デニム・ブルーママン17の2


 もしも音楽がないのなら、容子の心は消沈したままだったでしょう。しかし幸いなことに高校に入ってすぐ好きな男子がクラスに出来る。最初4月の段階で好きになった男子はいたにはいたのですが、そのあとに好きになった男子は遠くにある島、壱岐から来ていたことで興味が湧いた容子だったようです。島の匂いが自分の田舎者と合致するのでは?という淡い期待。しかし俊英の彼はクラスで常に一位か二位。遠い存在に思える心を叱咤激励して、彼のいる教室へ足を運んだのです。その頃は建て替えの時期だったのでしょう。教室でも外の靴を履いていたようでもともと無理して滑り込みセーフで入り込んだエリートクラスは、容子にとってよそよそしい雰囲気があった・・・。世知辛かったでしょう。しかし田舎者には田舎者の発奮もあったのです。

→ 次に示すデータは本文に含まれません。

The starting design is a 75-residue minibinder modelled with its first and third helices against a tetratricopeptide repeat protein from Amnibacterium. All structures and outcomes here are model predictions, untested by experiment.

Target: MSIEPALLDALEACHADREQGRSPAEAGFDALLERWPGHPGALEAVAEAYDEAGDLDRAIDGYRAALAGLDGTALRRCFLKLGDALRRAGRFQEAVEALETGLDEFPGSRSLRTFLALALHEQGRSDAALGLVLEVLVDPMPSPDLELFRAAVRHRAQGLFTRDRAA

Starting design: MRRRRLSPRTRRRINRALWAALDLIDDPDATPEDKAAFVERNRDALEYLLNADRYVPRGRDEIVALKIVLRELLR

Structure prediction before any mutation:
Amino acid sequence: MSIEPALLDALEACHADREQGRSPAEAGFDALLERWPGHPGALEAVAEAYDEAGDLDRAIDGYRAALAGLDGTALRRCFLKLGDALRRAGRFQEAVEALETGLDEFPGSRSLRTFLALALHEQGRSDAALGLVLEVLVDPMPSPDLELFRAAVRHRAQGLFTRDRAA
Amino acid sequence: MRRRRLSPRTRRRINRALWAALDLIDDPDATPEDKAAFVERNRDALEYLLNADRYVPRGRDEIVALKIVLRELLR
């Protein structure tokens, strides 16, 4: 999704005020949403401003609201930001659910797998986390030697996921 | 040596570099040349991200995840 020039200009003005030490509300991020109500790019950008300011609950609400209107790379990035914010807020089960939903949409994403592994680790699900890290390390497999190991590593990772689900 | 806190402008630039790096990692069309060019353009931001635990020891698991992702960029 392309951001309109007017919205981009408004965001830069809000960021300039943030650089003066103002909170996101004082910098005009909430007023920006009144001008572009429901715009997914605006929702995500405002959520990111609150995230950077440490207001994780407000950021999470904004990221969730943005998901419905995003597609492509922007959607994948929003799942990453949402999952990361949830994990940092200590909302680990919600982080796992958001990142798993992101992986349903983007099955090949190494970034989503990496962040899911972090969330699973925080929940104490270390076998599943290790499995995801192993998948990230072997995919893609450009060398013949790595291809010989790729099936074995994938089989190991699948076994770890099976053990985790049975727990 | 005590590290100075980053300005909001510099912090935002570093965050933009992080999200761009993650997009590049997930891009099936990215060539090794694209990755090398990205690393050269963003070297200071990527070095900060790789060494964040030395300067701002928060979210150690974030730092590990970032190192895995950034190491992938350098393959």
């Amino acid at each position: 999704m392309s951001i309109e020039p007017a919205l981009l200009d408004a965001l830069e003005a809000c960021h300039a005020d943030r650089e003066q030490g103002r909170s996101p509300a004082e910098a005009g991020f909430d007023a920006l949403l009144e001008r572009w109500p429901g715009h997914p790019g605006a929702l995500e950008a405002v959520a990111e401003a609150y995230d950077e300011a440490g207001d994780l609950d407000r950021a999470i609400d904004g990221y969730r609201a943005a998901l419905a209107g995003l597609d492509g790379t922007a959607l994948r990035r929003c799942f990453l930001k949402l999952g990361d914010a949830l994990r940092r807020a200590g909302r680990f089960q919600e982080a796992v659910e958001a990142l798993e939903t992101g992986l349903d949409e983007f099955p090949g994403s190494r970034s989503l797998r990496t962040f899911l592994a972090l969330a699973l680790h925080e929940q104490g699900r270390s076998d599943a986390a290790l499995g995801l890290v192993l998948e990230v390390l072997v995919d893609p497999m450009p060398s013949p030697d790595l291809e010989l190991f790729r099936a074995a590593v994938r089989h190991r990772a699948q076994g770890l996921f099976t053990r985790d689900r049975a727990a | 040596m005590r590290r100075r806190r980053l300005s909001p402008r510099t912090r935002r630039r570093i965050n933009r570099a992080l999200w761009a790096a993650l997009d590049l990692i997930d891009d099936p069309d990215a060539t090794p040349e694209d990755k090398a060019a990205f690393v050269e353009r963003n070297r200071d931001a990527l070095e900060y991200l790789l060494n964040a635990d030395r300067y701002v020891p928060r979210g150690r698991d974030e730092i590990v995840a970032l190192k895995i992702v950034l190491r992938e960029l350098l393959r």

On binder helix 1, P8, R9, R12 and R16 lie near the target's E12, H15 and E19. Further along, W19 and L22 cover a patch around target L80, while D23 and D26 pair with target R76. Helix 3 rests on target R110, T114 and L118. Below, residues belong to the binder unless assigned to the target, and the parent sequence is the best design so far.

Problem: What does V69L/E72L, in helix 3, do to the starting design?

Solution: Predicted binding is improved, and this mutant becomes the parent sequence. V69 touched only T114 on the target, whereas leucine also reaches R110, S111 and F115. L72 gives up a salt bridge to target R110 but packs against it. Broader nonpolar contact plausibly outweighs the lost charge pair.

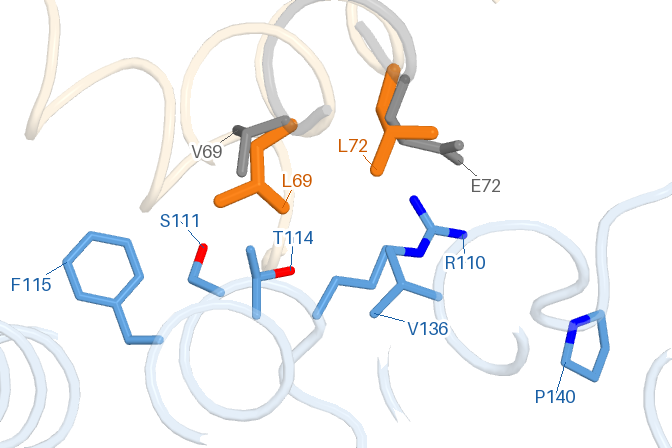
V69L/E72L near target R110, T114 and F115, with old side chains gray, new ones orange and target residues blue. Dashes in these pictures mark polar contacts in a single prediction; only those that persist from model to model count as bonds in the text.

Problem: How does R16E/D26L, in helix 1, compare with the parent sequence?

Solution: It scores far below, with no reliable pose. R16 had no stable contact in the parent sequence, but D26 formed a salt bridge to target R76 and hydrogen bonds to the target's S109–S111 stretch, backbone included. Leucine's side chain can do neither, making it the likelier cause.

 中学でもその気質が顕著で、豪放磊落な生徒、その人物が同じクラスで一緒だった為に救われた気分でもあったのです。トンネルから向こうの東長崎地区はまるでど田舎の象徴でそれがあったにも関わらず、彼の豪快なトーンが、クラスには地響きのように鳴り響いていて、しかし容子は相変わらず切なかったと言えます。一学期の末の期末考査で赤点を四枚も食らってしまい早速転校を示唆されて、担任にこう質問されるのです。成績を上げる自信はあるのか??って。そんなもの、あるわけない。容子は黙っているしかない自分がふがいなかったでしょう。しかし自信はないのにある・・とは言えなかったのです。